Lengthy workshops were devoted to it. Software manufacturers peddled new systems purporting to make firms comply with Part 11, or programs designed to bring older systems into compliance. Even packaging equipment vendors touted their machines with "Part 11 compliant" posters.
For many pharmaceutical and medical device firms, the regulation does affect packaging operations, but only by choice. Part 11 covers any aspect of operations for which the company wants to employ electronic records and signatures. For some, that can cover every function they perform; for others, only certain operations; and for others, none at all.
But, software vendors and others said, FDA has begun to regulate Part 11 very tightly in recent years, so implementation of electronic records and signatures must be done with great care.
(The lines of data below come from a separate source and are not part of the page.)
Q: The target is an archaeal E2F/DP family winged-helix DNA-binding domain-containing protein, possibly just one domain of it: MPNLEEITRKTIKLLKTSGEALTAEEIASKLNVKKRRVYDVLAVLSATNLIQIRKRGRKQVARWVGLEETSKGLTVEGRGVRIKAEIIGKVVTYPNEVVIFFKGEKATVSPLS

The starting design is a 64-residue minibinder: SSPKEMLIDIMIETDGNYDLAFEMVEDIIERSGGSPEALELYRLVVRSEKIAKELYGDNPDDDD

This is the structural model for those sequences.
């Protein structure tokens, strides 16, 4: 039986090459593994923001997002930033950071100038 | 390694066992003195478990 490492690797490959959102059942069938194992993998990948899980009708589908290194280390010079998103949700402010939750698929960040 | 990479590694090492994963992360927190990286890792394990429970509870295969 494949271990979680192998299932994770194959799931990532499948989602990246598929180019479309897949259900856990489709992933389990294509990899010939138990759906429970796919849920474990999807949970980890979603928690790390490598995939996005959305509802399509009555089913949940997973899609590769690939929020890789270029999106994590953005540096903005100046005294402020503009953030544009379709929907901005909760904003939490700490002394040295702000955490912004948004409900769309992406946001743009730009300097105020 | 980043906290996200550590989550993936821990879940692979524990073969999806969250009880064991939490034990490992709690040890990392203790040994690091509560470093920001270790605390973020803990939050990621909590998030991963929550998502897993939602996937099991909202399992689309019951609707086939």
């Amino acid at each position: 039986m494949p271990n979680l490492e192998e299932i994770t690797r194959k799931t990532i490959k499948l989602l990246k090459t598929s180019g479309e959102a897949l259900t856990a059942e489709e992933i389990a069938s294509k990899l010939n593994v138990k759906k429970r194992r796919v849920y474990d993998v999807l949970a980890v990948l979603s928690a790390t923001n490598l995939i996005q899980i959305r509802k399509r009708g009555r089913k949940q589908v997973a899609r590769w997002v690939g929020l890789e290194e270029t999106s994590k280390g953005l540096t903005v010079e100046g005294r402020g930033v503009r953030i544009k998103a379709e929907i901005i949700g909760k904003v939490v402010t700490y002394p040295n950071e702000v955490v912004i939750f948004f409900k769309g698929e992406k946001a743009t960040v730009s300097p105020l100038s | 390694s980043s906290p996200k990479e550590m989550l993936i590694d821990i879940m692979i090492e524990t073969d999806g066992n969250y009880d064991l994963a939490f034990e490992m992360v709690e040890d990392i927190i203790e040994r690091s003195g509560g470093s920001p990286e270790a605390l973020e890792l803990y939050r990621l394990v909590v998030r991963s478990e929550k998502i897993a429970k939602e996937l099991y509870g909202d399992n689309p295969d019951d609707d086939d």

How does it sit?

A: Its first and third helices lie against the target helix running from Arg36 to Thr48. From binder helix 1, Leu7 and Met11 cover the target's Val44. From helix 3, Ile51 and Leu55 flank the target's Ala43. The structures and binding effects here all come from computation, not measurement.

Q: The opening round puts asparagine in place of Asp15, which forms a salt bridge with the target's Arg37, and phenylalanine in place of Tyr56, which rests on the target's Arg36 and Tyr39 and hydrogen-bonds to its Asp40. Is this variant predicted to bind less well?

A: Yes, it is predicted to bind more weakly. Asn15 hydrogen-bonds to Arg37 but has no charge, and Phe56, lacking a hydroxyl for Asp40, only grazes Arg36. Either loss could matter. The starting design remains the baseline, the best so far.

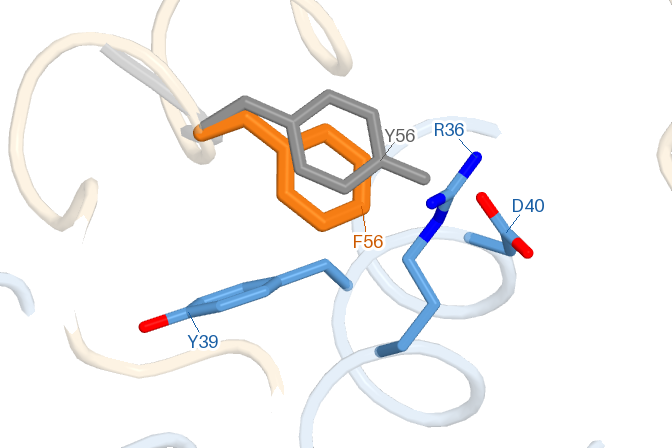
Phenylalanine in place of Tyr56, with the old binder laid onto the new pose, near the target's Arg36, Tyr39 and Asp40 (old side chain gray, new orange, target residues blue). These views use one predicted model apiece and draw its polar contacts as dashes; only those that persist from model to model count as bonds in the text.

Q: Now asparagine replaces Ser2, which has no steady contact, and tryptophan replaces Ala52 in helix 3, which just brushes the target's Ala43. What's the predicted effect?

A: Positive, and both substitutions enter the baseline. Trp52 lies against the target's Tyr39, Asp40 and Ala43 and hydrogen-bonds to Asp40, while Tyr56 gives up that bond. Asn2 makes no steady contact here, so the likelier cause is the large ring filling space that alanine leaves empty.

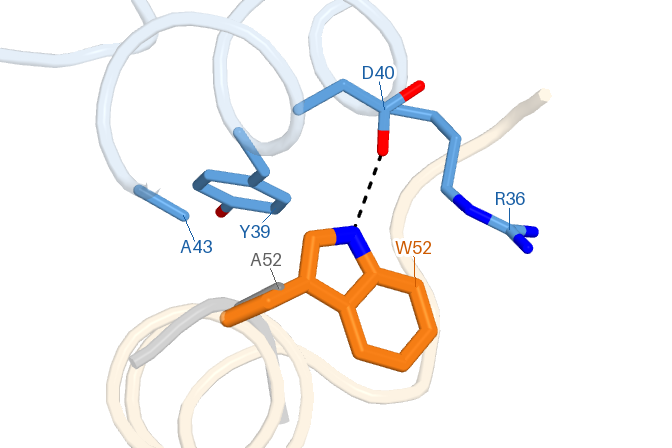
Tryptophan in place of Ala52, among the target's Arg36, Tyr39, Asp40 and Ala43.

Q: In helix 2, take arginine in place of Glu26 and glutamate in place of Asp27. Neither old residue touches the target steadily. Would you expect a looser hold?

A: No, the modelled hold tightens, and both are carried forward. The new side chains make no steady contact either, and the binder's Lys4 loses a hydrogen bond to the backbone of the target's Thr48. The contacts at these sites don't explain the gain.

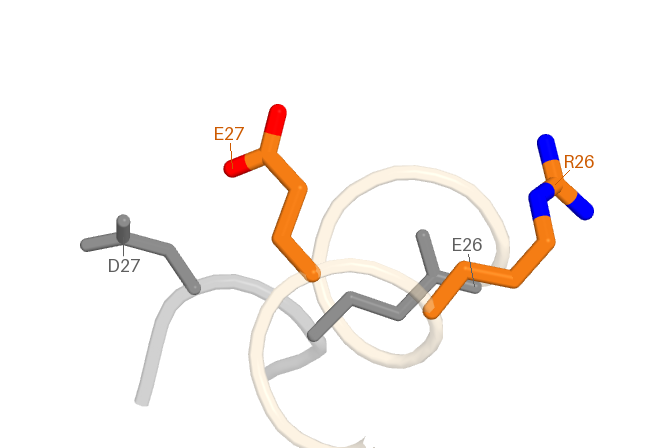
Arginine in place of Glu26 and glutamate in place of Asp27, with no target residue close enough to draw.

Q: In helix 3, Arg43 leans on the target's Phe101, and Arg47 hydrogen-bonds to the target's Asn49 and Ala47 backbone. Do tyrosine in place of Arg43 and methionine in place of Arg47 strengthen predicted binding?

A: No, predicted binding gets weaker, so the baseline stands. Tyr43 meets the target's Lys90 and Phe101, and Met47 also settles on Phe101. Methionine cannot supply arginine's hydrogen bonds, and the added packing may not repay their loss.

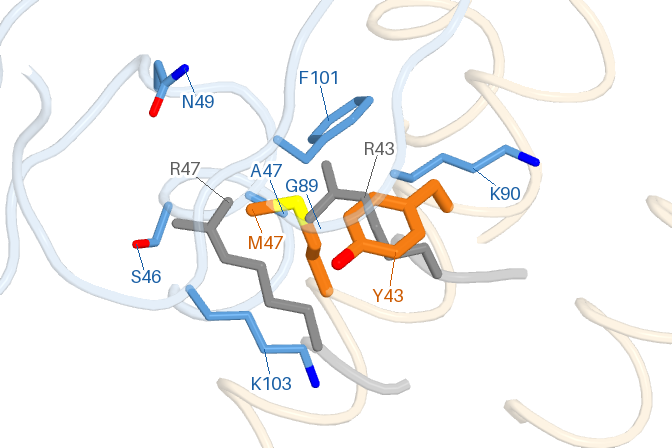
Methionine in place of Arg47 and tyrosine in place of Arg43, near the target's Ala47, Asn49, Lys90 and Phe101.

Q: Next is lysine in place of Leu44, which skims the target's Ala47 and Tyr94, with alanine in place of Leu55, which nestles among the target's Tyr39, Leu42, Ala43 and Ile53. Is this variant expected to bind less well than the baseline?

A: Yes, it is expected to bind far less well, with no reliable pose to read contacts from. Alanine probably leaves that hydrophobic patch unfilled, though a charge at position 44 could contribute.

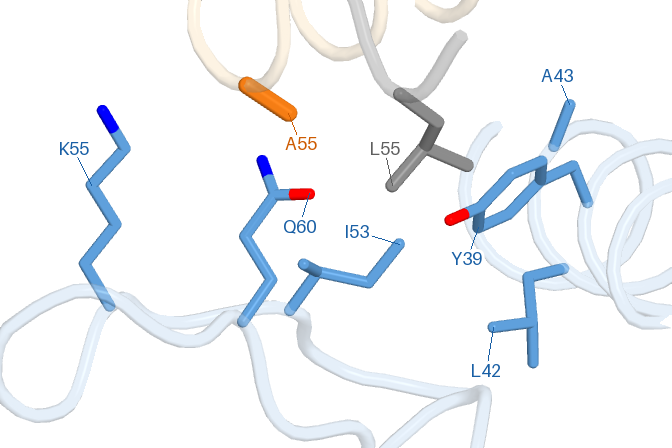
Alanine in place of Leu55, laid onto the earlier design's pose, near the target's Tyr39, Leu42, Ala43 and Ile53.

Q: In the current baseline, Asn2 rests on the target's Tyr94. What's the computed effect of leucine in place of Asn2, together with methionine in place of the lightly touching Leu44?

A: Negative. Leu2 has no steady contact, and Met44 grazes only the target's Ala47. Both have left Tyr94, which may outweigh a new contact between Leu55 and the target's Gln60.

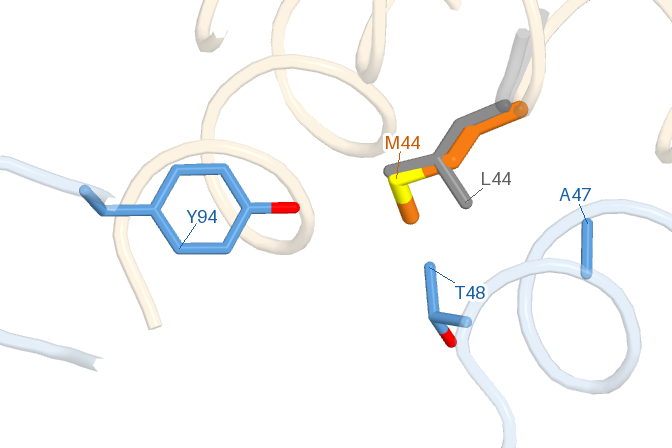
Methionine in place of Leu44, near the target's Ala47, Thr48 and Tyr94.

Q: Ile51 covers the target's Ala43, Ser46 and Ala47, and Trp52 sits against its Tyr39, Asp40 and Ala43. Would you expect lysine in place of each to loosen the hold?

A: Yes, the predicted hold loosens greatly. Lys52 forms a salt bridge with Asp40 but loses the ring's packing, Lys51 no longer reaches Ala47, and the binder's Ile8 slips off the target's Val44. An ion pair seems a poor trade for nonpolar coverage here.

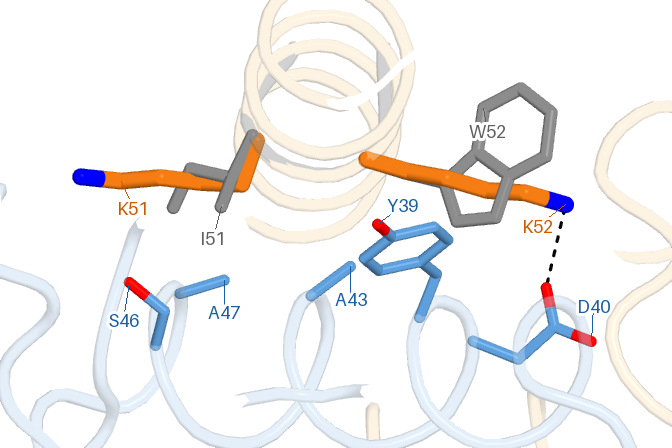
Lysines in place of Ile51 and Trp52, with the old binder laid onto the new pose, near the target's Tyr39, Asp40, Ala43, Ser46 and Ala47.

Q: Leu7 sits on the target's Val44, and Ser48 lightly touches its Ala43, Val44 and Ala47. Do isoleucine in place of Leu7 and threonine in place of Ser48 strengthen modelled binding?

While the regulation emerged in 1997, FDA was more concerned with Y2K compliance in the first years of Part 11's existence. Now that Y2K concerns are over, FDA has turned its attention to Part 11 enforcement.
Keith Chambers, senior product evangelist for Intellution Inc. (Foxborough, MA), told attendees at one workshop that, despite all the regulatory pressure, firms should look at implementing Part 11 on the plant floor as an opportunity.
"The manufacturing floor presents a major opportunity for productivity gains and cost savings by using electronic records to meet the requirements of CGMPs," he said. Among its potential benefits, he noted, is the simplification of the reconciliation of materials, including packaging materials.
The steps to efficiency, he said, include recording temperatures, pressures, and other parameters automatically; and enforcing the correct sequence of operator workflow, capturing deviations, and maintaining an audit trail to show that everything was performed as expected. These can apply to all steps of the manufacturing operation, including packaging.
One crucial aspect all compliant systems should have, he said, is "point verification" for electronic signatures. That verifies who is requesting an action by asking for a password at the time of the action, to prevent an unauthorized person from doing an unauthorized task on someone else's workstation.
Another essential feature, he said, is to store each electronic record with its audit trail, to show when and why each change was made. Audit trails should show a full user name, time stamp, reason for change, and specific "from-to" change information. In addition, he said, passwords should be changed routinely to prevent sabotage, but each person should not have a whole lot of passwords, lest they forget any of them.
It is also important, especially when bringing old systems into compliance, to have a plan to show FDA, said Alexander E. Abramov, MBA, an information manager at Bristol-Myers Squibb Co. (New York City) and another presenter at the workshop. "You must be clear about who is responsible for what," he said, suggesting that most duties should be split between the quality assurance and information management departments.
The range of software applications that can assist with Part 11 compliance is staggering. Some providers, such as Werum America Inc. (Towaco, NJ), offer "total information integration" systems. Werum's PAS-X, for example, incorporates production planning and scheduling, material flow control, warehouse management, dispensing operations, packaging-line control, and calculation of key performance indicators, among other functions. Werum has also collaborated with Uhlmann Packaging Systems Inc. (Towaco, NJ) on its Netmaker 5.1 production software package, which automatically downloads all product and production data required for process optimization.
Another software suite, the Regulus 3.0 from Decision Management International Inc. (DMI; Bradenton, FL), provides a configurable and integratable set of Web-based applications that requires no software customization, and purports to enhance Part 11 compliance through electronic document management, equipment and calibration records tracking, order management, and other features.
"Over the next two years, FDA will be adding a lot more inspectors, and this is one of the issues they will be taking a hard look at," says Charles Norz, process marketing specialist for Rockwell Automation (Milwaukee), whose divisions also offer software packages to enhance Part 11 compliance. "The pharmaceutical companies are demanding that the issue be solved, and we are working to meet their needs."
The rule, and documents related to it, can be viewed at www.fda.gov/ora/compliance_ref/part11/.